### Records for this exercise:
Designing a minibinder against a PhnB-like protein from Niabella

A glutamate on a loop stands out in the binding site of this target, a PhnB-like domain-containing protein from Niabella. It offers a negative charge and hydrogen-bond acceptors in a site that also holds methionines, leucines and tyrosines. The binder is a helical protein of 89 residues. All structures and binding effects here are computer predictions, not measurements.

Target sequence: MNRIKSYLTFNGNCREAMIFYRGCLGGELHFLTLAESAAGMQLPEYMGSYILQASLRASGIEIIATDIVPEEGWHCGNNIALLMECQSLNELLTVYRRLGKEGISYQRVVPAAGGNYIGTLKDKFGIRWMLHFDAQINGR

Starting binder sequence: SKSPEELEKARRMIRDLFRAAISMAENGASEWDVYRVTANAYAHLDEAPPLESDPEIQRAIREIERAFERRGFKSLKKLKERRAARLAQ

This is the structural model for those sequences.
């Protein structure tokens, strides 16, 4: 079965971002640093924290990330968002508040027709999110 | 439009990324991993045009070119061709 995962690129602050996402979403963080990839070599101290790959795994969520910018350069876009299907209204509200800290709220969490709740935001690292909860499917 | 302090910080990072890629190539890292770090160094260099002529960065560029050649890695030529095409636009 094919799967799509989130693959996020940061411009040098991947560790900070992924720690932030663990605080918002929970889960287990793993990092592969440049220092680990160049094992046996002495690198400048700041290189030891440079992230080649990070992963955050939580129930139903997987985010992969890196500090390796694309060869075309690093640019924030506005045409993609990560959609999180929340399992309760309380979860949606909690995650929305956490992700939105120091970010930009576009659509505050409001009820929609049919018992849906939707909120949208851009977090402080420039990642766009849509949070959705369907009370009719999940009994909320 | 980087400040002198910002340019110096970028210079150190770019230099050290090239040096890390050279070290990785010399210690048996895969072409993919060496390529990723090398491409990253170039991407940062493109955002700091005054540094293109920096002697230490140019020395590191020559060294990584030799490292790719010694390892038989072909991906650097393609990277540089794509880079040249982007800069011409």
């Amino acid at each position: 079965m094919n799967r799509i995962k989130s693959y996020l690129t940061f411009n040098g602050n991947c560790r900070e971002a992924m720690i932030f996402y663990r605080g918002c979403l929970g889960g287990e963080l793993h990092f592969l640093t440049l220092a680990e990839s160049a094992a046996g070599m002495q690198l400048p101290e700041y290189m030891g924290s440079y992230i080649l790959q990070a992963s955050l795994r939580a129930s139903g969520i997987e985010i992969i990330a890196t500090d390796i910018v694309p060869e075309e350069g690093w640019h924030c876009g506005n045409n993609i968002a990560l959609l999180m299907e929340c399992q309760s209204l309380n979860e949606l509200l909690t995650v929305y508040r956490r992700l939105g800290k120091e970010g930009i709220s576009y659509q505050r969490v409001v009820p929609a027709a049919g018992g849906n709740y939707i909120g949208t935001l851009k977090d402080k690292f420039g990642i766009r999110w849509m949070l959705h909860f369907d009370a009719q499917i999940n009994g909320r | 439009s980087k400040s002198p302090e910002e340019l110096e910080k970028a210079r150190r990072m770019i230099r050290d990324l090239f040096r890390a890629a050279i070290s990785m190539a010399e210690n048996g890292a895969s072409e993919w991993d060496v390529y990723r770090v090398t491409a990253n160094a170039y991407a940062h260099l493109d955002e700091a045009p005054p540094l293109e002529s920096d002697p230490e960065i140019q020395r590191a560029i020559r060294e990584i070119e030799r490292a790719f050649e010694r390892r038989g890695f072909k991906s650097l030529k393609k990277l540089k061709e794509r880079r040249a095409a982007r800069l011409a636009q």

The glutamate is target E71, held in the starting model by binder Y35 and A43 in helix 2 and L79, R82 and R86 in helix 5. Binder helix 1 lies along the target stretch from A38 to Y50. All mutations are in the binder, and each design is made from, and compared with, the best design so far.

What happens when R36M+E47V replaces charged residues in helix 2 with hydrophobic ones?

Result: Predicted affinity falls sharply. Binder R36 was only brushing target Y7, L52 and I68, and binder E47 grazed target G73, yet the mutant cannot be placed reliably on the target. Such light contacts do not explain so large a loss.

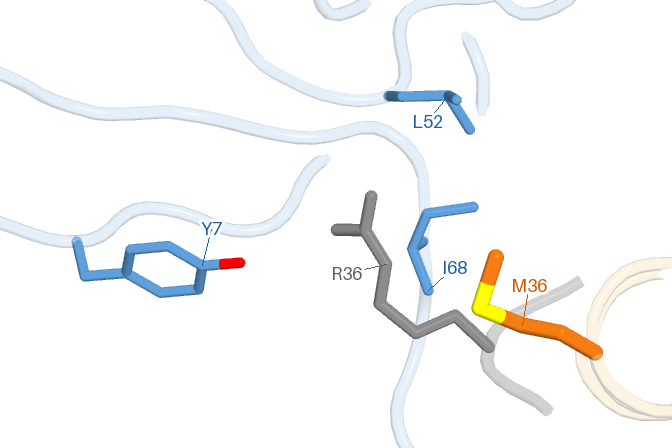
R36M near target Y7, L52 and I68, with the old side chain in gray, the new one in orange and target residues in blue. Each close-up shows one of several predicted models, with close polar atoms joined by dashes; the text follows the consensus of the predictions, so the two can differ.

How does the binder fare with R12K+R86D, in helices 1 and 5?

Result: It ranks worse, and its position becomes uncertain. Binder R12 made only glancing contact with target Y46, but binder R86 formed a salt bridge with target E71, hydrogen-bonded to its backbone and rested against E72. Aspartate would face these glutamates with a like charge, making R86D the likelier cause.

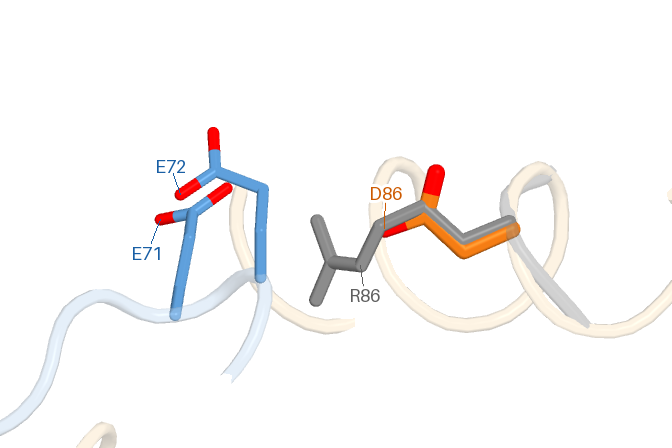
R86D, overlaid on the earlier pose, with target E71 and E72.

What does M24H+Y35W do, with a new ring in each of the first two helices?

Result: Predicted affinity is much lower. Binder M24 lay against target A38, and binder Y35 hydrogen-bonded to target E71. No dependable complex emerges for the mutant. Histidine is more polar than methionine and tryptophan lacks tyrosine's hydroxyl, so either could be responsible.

### About this exercise:
A bare number is the expected answer: the tally of lines in the records above holding "PhnB".

### Result of the exercise:
2